*YOUR ASSIGNMENT*: Your result should be the lines holding the word "including", copied from the entries below.

(Entries taken from a collection)
+ + + +
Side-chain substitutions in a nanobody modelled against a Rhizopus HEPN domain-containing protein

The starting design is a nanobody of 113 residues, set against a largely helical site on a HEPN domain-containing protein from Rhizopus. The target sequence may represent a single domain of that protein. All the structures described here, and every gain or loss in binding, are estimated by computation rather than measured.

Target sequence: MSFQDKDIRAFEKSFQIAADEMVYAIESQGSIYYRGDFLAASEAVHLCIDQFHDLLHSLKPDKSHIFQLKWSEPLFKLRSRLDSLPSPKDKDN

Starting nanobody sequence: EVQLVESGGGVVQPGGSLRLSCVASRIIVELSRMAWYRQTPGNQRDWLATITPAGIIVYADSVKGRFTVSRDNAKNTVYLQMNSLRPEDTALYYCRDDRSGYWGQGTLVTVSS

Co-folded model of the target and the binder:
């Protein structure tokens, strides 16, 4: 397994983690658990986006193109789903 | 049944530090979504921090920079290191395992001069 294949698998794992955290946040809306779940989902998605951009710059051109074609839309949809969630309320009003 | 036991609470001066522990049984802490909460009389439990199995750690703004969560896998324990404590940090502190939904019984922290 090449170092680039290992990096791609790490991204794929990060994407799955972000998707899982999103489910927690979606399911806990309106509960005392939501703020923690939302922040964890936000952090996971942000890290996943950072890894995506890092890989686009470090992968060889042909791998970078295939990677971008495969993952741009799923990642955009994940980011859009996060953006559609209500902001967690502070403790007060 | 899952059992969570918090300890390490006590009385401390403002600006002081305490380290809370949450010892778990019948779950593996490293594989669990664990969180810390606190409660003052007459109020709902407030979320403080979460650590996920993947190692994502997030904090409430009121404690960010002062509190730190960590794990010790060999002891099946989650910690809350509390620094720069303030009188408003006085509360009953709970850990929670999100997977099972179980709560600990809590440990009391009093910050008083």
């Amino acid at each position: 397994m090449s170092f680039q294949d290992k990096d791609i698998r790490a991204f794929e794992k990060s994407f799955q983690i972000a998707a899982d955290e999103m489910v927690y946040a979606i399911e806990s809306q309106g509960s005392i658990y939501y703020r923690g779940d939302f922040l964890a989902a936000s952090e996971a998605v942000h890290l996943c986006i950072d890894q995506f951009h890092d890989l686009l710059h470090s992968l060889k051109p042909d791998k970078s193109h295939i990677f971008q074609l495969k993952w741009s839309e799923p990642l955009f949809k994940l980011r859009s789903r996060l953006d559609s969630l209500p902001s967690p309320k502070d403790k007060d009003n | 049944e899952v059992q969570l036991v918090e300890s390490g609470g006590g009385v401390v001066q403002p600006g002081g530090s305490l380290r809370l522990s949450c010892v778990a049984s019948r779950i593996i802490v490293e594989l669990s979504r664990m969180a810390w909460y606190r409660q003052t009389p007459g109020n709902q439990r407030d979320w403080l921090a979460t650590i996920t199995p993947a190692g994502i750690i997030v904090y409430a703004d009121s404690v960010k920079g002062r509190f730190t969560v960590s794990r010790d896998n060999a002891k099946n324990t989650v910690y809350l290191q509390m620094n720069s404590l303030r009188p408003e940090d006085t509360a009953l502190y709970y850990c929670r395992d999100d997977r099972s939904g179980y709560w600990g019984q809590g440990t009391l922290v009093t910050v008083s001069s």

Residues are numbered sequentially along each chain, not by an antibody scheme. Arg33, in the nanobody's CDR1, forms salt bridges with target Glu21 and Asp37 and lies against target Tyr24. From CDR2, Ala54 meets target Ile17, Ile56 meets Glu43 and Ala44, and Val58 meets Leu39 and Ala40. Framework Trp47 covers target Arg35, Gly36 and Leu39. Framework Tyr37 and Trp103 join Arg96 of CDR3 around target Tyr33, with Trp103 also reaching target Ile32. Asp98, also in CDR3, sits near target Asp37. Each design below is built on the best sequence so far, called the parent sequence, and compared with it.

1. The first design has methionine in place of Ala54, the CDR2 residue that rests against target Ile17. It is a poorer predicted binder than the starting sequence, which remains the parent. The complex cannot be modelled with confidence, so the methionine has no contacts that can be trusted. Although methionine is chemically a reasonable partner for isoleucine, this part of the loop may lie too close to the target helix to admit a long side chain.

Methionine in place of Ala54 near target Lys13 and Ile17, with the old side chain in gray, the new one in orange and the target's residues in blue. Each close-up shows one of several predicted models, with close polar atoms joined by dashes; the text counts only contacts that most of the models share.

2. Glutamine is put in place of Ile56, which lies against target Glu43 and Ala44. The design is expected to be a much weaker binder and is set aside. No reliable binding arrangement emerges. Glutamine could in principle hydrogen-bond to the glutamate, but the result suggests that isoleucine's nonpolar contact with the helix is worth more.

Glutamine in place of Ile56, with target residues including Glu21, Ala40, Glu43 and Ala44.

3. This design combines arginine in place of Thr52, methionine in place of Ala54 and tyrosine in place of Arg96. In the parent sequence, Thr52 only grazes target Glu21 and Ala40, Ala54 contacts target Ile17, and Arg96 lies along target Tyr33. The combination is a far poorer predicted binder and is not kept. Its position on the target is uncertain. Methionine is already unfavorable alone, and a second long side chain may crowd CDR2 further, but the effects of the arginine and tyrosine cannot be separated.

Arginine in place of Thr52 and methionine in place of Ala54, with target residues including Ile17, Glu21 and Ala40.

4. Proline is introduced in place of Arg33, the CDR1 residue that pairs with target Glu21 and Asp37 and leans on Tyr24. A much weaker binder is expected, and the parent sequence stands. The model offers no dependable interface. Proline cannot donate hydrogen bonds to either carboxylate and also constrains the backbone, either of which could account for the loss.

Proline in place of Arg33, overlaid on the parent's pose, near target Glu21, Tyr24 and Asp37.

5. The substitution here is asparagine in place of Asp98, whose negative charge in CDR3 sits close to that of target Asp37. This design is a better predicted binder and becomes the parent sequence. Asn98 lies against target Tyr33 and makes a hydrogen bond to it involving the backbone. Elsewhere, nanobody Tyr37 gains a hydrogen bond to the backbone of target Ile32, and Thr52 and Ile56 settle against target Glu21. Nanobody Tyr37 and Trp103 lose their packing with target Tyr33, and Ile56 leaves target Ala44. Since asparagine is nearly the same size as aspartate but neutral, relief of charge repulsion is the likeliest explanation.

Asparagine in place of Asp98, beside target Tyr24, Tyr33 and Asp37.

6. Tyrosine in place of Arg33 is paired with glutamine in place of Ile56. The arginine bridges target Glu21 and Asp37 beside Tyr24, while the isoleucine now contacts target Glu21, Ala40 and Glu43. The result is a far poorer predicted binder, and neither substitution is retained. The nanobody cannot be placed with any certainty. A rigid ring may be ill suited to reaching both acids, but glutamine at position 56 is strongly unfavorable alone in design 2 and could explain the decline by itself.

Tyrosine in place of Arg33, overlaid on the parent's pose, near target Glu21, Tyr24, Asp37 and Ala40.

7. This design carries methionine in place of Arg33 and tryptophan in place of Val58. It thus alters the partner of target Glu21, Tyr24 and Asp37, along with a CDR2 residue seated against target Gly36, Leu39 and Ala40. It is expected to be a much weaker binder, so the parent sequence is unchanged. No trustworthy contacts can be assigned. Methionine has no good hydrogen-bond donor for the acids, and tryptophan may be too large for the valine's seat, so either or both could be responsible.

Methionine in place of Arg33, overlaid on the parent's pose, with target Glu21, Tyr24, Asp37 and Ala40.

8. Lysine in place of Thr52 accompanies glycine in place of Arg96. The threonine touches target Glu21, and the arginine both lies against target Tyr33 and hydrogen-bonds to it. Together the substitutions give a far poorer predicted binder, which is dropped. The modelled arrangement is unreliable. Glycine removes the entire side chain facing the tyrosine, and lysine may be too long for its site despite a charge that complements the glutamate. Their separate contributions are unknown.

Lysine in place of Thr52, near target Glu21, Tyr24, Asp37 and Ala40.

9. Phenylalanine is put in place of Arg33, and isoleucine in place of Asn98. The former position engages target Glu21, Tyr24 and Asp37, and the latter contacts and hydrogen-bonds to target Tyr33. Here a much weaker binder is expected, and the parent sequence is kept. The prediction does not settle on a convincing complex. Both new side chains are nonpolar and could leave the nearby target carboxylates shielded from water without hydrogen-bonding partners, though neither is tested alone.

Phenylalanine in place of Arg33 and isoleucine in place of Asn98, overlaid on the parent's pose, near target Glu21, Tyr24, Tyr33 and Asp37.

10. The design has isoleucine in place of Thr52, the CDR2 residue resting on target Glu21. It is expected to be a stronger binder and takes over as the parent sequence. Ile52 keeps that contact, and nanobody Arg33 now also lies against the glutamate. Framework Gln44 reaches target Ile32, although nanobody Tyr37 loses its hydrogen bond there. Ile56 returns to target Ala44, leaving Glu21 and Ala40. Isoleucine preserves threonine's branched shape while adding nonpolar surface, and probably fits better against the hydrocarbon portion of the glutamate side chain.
+ + + +
*YOUR RESPONSE*:
Glutamine in place of Ile56, with target residues including Glu21, Ala40, Glu43 and Ala44.
Arginine in place of Thr52 and methionine in place of Ala54, with target residues including Ile17, Glu21 and Ala40.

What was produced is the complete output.